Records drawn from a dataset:
---

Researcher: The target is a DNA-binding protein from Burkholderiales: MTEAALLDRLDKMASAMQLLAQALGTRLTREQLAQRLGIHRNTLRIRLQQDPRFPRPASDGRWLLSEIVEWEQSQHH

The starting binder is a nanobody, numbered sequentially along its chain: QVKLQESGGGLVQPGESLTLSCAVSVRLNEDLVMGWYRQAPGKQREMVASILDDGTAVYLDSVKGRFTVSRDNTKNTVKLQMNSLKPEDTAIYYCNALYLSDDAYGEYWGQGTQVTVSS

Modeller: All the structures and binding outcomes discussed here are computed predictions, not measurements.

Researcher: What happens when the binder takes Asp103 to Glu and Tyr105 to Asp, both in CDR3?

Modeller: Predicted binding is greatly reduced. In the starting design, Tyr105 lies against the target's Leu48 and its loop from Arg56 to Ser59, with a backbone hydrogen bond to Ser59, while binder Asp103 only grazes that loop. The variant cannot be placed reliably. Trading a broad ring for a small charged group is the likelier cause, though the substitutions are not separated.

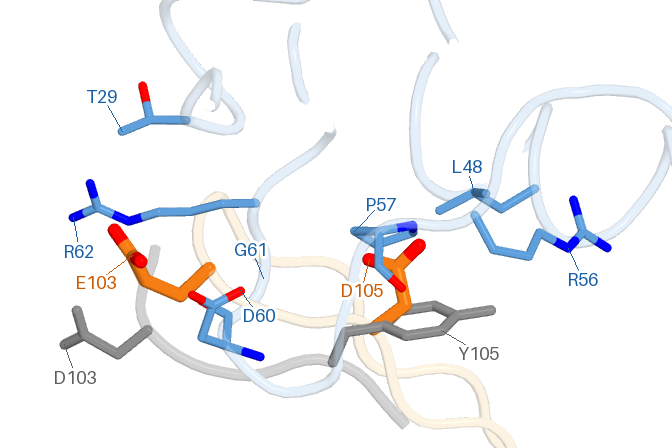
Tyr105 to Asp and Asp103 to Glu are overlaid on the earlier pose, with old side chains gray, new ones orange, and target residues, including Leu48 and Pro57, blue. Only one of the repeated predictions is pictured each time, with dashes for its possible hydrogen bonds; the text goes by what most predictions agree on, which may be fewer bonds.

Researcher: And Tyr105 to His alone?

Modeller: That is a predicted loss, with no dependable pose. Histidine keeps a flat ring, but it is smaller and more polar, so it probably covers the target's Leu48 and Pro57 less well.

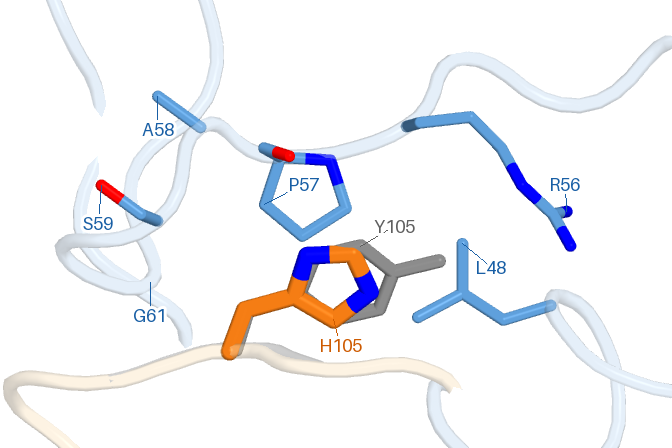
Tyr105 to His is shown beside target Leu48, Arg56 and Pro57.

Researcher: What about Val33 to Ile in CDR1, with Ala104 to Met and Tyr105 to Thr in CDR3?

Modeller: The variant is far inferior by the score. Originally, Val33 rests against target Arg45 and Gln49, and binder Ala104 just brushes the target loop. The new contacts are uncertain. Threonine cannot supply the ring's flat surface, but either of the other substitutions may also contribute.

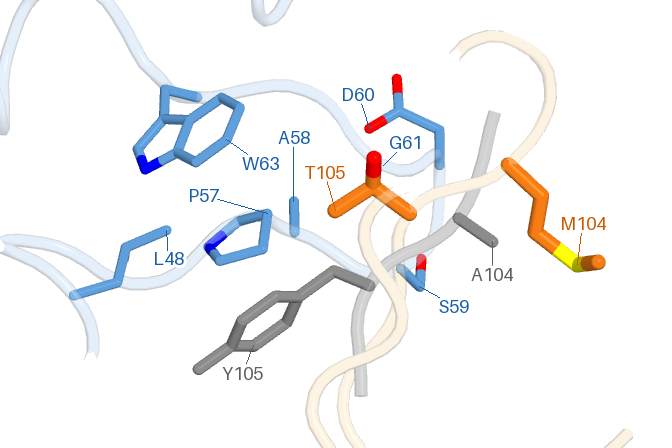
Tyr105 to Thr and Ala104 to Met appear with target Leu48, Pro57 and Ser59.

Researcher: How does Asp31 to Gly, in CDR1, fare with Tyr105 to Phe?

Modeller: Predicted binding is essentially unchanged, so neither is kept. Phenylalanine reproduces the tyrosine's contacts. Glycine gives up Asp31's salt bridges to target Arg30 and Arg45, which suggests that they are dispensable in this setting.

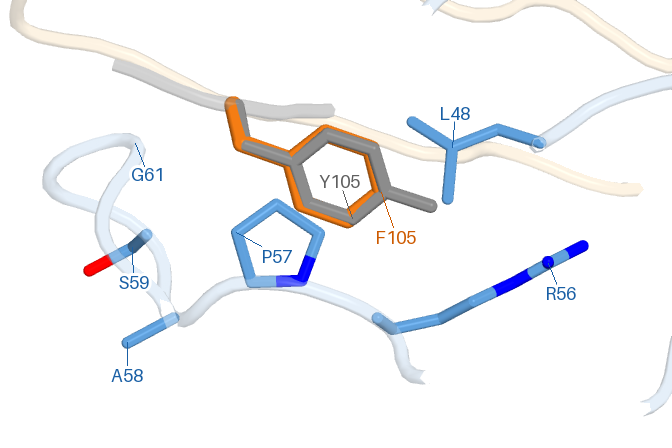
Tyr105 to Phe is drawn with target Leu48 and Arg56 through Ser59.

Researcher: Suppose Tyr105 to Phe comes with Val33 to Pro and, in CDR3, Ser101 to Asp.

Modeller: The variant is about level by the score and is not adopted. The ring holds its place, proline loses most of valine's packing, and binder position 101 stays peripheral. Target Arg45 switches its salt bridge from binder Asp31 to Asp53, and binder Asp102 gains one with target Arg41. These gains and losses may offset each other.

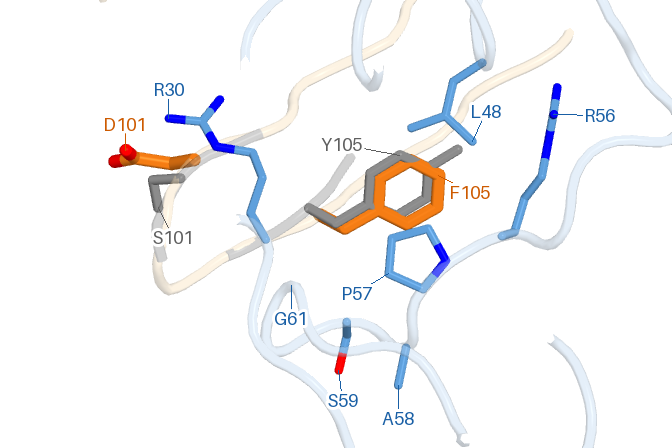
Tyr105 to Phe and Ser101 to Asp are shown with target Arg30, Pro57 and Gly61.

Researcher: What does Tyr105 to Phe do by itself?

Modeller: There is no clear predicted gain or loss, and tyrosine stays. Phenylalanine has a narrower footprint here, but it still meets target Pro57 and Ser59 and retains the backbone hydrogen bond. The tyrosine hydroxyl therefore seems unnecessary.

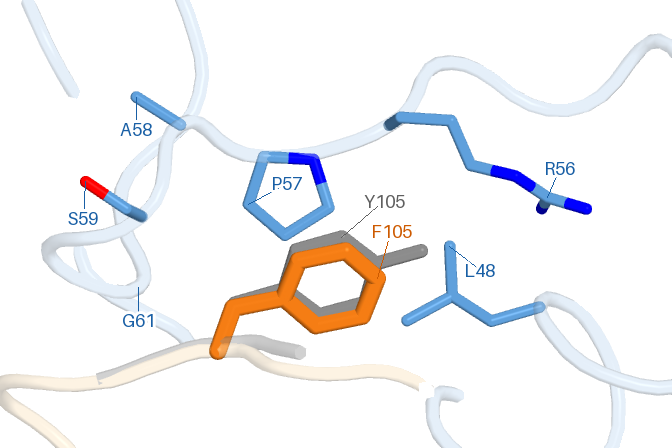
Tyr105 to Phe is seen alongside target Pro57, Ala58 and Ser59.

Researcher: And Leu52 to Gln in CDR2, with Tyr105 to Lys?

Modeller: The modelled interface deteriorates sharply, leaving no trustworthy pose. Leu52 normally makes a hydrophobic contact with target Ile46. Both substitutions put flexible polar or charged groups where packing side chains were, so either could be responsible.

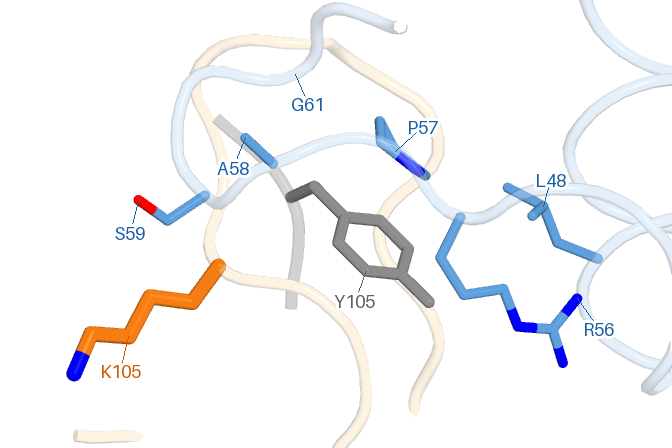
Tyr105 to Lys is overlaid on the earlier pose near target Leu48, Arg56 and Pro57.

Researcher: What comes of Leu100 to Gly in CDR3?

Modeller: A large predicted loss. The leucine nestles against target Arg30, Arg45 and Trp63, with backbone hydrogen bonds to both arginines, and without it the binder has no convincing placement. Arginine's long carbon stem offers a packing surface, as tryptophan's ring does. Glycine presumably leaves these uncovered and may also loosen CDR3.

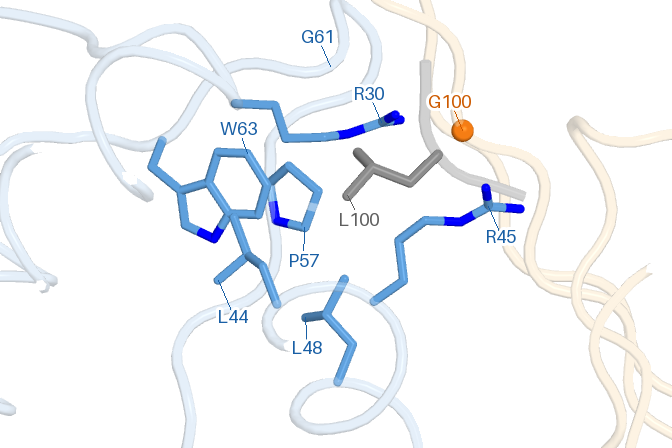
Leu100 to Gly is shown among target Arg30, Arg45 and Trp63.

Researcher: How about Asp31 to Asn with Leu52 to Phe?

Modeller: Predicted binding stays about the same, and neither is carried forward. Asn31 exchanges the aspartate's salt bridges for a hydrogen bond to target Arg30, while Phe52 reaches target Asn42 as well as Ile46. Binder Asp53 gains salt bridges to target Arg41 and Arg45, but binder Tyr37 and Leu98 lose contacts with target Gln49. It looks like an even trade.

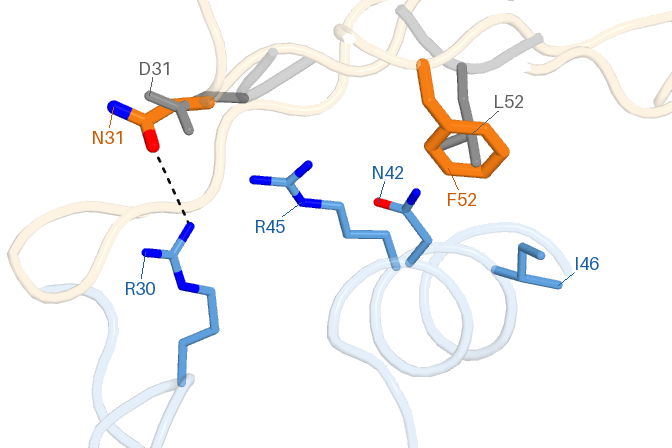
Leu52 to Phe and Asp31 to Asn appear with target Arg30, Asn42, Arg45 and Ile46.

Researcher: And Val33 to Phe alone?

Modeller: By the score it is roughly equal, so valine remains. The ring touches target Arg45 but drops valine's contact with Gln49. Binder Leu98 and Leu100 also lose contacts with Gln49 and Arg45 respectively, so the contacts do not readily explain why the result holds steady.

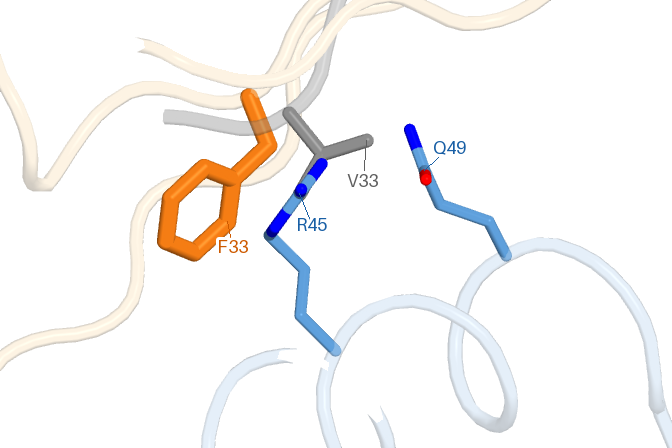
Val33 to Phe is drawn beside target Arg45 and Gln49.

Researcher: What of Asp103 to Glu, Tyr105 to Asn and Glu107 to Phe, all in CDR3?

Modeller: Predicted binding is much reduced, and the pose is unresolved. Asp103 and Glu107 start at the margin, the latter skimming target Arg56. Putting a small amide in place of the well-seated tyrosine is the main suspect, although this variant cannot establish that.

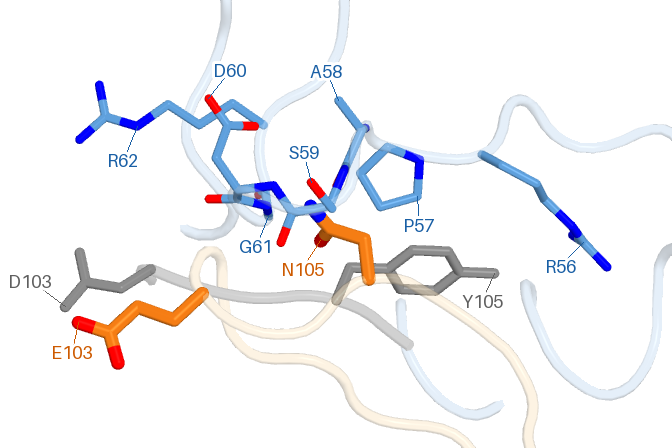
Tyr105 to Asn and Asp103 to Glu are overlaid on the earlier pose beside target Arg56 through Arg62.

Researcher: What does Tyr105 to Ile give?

---

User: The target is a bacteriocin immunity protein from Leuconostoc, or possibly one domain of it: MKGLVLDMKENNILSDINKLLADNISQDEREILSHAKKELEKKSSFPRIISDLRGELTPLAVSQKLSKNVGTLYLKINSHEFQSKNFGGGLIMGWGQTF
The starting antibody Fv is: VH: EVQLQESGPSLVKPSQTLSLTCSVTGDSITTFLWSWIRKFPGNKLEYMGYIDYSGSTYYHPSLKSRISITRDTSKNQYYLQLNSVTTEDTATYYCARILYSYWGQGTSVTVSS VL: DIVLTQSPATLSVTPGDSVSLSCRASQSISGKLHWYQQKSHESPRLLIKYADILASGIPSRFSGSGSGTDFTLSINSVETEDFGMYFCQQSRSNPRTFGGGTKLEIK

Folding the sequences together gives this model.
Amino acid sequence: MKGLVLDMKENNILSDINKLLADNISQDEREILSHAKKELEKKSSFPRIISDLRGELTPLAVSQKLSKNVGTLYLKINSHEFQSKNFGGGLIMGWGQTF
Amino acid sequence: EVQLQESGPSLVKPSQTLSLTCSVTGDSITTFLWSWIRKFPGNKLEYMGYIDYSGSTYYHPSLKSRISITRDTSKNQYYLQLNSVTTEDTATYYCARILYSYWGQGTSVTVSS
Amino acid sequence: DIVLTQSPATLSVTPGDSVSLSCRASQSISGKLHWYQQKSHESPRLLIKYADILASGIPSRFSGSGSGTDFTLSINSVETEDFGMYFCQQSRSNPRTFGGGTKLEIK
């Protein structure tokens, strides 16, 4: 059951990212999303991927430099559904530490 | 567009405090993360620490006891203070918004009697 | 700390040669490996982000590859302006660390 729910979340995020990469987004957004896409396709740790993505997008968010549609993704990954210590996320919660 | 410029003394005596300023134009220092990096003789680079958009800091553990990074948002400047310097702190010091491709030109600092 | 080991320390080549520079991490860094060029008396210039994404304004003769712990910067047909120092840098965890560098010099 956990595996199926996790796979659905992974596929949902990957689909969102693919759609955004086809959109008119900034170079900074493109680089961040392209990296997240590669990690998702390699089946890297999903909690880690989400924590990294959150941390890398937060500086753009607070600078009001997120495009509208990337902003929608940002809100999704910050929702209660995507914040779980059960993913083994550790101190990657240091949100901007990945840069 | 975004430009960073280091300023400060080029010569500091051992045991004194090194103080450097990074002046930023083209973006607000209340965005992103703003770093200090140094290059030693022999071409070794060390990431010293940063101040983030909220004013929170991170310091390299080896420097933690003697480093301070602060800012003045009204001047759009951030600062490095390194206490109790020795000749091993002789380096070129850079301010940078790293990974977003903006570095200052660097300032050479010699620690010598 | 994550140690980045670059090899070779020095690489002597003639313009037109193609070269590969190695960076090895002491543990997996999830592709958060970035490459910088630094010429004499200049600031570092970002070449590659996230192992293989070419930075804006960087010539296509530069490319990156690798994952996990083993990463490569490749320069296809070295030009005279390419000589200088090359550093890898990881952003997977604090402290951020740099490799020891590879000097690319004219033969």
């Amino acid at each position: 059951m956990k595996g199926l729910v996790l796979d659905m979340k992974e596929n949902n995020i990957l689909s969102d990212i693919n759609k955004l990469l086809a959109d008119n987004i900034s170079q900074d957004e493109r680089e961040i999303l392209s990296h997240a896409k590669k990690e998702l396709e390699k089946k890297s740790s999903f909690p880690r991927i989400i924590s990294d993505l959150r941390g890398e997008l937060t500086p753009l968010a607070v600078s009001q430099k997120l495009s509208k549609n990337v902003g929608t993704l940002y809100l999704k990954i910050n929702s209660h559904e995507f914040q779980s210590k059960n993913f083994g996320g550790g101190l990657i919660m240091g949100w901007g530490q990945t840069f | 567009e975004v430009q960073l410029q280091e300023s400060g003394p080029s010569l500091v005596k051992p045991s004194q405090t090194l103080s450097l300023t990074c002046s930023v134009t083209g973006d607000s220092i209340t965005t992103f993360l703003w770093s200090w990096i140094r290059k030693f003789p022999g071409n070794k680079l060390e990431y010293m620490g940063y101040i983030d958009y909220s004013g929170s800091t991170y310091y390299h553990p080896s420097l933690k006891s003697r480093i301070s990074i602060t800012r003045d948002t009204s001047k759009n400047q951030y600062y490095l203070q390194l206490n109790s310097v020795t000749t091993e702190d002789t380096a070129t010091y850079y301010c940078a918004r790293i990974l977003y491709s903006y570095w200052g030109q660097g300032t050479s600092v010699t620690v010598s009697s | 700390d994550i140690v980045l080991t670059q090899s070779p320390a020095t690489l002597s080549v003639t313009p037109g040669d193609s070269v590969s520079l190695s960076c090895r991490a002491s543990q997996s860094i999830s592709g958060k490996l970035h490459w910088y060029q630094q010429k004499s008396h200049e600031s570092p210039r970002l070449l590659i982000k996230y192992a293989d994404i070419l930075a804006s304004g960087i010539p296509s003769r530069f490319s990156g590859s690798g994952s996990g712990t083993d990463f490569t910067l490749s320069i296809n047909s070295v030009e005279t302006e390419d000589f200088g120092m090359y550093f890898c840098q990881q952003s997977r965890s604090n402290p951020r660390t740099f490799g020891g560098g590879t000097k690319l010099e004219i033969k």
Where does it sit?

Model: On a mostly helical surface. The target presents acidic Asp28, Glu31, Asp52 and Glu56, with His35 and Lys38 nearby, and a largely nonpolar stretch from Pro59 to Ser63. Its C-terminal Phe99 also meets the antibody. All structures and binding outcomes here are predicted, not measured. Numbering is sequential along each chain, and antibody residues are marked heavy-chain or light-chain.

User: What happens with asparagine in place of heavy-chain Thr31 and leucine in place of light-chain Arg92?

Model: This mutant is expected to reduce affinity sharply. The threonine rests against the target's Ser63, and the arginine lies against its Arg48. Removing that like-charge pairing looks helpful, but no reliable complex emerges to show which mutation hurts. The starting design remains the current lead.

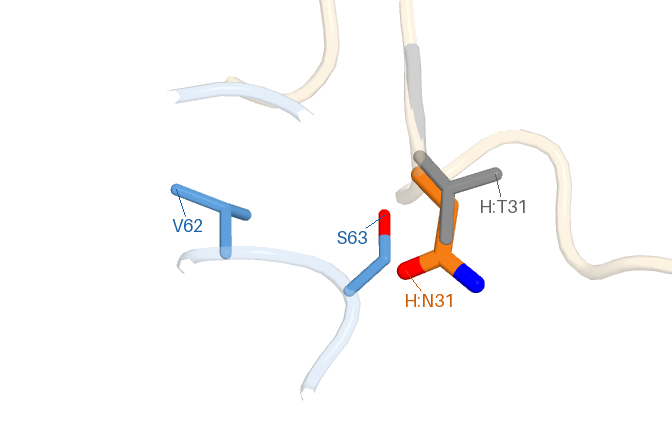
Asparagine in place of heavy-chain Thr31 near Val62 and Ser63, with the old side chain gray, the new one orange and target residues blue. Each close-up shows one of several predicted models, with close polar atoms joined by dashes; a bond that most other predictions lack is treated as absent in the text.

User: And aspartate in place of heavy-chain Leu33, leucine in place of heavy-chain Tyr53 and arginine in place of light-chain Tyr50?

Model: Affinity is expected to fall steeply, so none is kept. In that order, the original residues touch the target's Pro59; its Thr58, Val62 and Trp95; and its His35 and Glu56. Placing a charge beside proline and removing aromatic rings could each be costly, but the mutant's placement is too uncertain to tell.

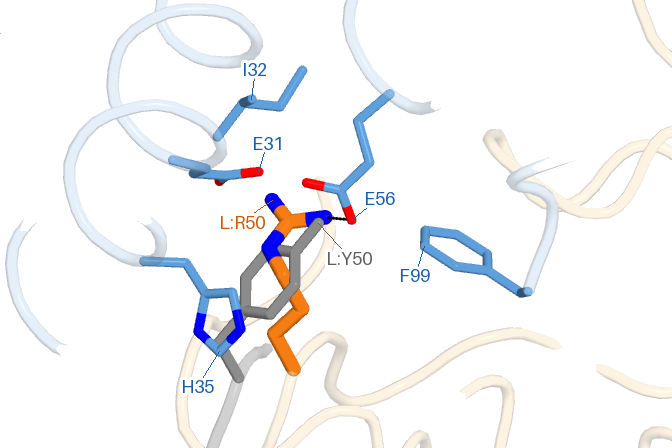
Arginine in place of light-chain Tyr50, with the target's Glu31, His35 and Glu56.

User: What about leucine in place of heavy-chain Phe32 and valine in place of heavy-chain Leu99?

---

§ **TASK OBJECTIVE**: The expected output is every line of the records in which the string "light" appears.

§ **ANSWER SPACE**:
Model: On a mostly helical surface. The target presents acidic Asp28, Glu31, Asp52 and Glu56, with His35 and Lys38 nearby, and a largely nonpolar stretch from Pro59 to Ser63. Its C-terminal Phe99 also meets the antibody. All structures and binding outcomes here are predicted, not measured. Numbering is sequential along each chain, and antibody residues are marked heavy-chain or light-chain.
User: What happens with asparagine in place of heavy-chain Thr31 and leucine in place of light-chain Arg92?
User: And aspartate in place of heavy-chain Leu33, leucine in place of heavy-chain Tyr53 and arginine in place of light-chain Tyr50?
Arginine in place of light-chain Tyr50, with the target's Glu31, His35 and Glu56.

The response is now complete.